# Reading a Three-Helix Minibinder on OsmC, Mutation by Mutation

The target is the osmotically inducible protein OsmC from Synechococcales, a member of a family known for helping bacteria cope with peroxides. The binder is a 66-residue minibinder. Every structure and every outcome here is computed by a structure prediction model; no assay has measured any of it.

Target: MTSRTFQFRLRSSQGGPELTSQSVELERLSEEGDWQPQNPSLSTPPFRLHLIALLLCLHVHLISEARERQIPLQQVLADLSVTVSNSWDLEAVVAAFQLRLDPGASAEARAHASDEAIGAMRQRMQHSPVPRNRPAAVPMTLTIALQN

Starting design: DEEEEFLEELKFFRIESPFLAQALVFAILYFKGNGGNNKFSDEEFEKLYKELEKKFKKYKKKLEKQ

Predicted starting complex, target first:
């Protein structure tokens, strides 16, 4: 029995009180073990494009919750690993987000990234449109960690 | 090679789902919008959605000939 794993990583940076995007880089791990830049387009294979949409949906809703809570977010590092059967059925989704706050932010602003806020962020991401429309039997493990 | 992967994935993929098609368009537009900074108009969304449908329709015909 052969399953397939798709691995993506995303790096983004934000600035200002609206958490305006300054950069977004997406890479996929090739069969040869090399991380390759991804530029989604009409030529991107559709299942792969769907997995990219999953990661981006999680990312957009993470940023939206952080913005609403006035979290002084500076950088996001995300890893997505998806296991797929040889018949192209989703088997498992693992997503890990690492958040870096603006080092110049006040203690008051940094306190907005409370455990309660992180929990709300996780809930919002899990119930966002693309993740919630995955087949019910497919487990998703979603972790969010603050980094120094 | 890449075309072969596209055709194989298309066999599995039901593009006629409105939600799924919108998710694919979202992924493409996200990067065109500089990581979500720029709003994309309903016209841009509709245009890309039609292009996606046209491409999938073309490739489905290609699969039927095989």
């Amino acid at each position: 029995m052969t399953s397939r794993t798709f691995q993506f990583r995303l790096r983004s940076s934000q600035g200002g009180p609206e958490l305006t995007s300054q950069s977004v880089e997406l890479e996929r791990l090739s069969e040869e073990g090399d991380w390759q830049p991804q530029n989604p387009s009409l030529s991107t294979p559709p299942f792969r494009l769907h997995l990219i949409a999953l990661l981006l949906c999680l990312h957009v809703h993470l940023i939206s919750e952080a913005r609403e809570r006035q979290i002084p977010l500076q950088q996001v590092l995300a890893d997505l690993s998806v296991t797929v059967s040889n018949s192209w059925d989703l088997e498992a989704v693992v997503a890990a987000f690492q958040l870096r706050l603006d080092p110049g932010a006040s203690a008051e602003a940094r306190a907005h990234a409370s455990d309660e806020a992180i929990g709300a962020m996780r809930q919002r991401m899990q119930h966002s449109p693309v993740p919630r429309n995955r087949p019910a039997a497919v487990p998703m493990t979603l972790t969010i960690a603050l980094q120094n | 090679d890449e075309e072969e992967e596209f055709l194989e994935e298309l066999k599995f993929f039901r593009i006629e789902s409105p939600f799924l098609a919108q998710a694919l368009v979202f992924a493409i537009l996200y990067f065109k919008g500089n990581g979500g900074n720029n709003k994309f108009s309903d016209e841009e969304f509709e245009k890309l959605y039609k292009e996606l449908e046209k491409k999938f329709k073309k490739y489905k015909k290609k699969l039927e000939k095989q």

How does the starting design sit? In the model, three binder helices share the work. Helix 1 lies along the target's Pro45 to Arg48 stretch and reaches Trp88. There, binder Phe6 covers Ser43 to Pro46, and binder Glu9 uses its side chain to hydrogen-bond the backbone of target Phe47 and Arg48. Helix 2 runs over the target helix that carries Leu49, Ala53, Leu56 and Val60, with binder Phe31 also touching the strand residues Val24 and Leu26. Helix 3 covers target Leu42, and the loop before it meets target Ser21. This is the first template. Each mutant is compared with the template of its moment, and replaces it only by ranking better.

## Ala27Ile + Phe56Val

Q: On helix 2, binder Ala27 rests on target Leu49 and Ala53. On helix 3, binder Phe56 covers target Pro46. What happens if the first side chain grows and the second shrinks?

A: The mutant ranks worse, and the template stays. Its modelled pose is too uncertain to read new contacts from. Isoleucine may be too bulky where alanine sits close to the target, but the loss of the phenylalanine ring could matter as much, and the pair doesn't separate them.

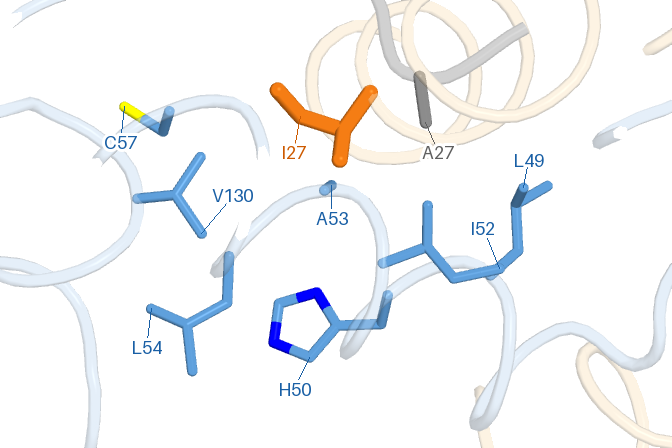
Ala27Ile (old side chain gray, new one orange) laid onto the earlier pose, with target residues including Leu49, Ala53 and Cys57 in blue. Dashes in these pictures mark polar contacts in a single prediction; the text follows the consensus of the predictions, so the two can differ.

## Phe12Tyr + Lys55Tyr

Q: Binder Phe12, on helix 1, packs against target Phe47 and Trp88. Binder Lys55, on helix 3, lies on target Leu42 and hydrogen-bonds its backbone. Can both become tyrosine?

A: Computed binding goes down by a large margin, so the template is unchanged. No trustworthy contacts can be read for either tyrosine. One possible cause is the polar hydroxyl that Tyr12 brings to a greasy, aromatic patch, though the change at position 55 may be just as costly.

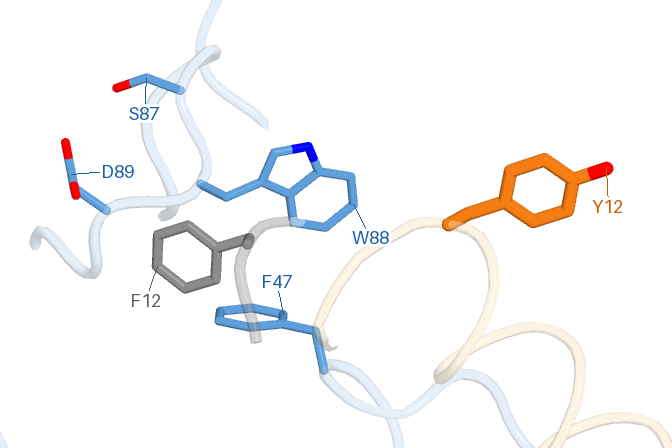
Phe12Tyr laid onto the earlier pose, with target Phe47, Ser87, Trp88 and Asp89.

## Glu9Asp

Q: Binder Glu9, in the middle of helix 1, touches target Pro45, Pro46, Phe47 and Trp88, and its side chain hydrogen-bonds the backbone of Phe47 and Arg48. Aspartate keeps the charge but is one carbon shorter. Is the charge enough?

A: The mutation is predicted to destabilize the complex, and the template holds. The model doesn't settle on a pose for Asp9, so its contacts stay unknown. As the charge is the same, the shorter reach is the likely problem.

_Instructions for the task_
What you return must be an exact retyping of the lines above starting at the line with "Ala27Ile (old side" and ending at the line with "Q: Binder Phe12, on", and nothing besides.

_Answer to this task_
Ala27Ile (old side chain gray, new one orange) laid onto the earlier pose, with target residues including Leu49, Ala53 and Cys57 in blue. Dashes in these pictures mark polar contacts in a single prediction; the text follows the consensus of the predictions, so the two can differ.

## Phe12Tyr + Lys55Tyr

Q: Binder Phe12, on helix 1, packs against target Phe47 and Trp88. Binder Lys55, on helix 3, lies on target Leu42 and hydrogen-bonds its backbone. Can both become tyrosine?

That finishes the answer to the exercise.